I promised myself I wouldn’t write another word about Jeremy Lin until he had at least passed the one-month anniversary of the Genesis of Linsanity. (2:4:12: And D’Antoni said to him, “Get in there, Harvard.”)
Contrary to the modern-day sports media model, I didn’t need to immediately crown Lin an NBA superstar, nor did I want to short-change the 23-year-old New York Knicks point guard as the dog’s ass on which the sun decided to shine for a couple of weeks. Seven great games does not make a legend; and at the same time, seven terrible games does not secure one’s spot on the Olowokandi list. So I waited.
Meanwhile, my hope was that sometime during the NBA’s most compelling story since LeBron James and “The Decision,” somewhere in between the off-color commentary and off-kilter delirium from fans and media alike, an intelligent debate would open addressing the issues of sports, race and social conditioning that Linsanity could have brought to the forefront.

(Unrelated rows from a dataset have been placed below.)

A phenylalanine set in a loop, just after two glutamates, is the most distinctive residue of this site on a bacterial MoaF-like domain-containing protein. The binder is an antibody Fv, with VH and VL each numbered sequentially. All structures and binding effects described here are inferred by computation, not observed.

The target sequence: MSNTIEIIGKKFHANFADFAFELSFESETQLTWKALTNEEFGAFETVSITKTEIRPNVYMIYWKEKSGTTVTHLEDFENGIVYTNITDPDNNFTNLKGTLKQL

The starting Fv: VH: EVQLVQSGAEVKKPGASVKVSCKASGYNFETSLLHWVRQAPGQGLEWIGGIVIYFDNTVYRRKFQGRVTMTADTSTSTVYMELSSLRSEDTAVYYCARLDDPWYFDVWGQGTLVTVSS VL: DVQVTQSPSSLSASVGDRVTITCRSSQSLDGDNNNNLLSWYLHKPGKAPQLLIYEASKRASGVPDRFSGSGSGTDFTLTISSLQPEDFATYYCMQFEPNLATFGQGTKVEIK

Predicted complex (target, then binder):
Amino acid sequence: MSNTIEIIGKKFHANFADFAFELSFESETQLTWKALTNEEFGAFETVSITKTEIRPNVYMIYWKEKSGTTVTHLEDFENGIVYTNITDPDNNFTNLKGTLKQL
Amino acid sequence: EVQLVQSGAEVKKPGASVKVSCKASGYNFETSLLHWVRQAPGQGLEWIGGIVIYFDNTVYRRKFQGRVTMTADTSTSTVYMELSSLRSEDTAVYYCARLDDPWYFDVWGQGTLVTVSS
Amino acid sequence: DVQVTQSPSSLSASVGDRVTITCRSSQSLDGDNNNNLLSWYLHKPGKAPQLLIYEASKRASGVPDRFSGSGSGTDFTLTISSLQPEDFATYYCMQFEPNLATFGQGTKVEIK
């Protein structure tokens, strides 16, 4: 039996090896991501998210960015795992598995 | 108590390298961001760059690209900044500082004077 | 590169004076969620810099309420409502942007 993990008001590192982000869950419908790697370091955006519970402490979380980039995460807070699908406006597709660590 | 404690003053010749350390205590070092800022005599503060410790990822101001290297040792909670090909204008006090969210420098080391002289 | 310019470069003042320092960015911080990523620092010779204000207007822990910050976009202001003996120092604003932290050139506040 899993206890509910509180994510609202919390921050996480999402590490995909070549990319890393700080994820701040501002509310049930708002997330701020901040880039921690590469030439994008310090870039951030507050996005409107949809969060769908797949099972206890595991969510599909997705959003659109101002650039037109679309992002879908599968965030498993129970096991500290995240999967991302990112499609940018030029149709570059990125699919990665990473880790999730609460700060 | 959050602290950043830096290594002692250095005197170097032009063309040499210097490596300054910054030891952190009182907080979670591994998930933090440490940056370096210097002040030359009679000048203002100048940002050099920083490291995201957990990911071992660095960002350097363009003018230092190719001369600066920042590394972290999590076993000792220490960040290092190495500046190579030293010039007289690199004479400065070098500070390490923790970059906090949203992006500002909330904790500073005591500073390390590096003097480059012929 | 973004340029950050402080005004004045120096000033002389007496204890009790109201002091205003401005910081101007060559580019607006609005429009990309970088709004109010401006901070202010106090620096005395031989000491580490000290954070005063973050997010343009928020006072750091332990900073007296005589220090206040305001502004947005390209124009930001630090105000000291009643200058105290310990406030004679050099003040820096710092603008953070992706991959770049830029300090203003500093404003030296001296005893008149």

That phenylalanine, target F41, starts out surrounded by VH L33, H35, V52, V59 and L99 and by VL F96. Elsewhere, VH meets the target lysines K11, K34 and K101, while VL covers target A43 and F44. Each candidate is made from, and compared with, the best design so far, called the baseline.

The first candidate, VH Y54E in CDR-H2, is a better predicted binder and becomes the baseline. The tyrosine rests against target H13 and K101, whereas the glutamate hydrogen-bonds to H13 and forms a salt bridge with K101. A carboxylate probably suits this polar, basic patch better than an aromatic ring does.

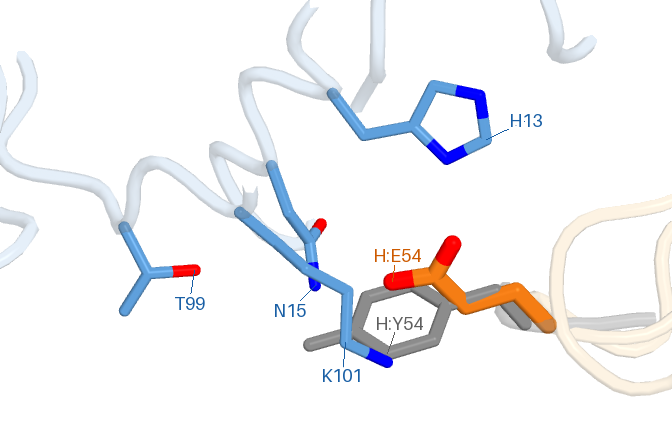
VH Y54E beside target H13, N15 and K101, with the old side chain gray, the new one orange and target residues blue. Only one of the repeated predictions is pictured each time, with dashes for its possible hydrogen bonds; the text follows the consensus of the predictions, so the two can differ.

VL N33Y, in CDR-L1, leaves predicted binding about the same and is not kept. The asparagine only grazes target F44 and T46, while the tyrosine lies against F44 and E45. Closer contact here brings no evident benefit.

I should have known better. In the midst of chaos, rationality and reflection tap out to emotion and knee-jerk reaction. And when it comes to certain cultural icons – and yes, Jeremy Lin has become a cultural icon – it can take an entire lifetime for supporters and detractors to approach things with a clear head.
Trust me. Barack Obama has been President of the United States for four years, and my instinct is still to ingest every bit of right-wing criticism lobbed toward him as a concealed racial slur. Recently I watched Charlie Rose‘s interview with South African playwright Athol Fugard, who said: “I actually think that a lot of the flak Mr. Obama comes in for is a result of a prejudice. The notion of a Black man in the White House (is not accepted).”
My first response: “I KNOW a lot of the flak Obama gets is a result of prejudice.”
[RELATED: The Ugly Truth Of The Linsanity Debate: It’s Always Racial]
So I don’t get upset when readers accuse me of racism for bringing up the color-coded subplots of Linsanity, or for suggesting that Lin’s stellar opening act had as much to do with favorable circumstance as it had to do with Lin’s basketball ability.
First, because I know certain segments of society will react to (real or perceived) Lin criticisms the same way I react to any harsh words spoken against Obama, LeBron, Michael Vick or Serena Williams.
Second, because I’ve learned along the way that the people who are most often offended by the mere introduction of race into a conversation are the same people who have been least impacted by racism.
But there is another reason why, I believe, tying the soaring epic of Jeremy Lin to the anchors of race, politics and stereotypes is met with what appears to be a mood hovering between uncomfortable resistance and outright revolt.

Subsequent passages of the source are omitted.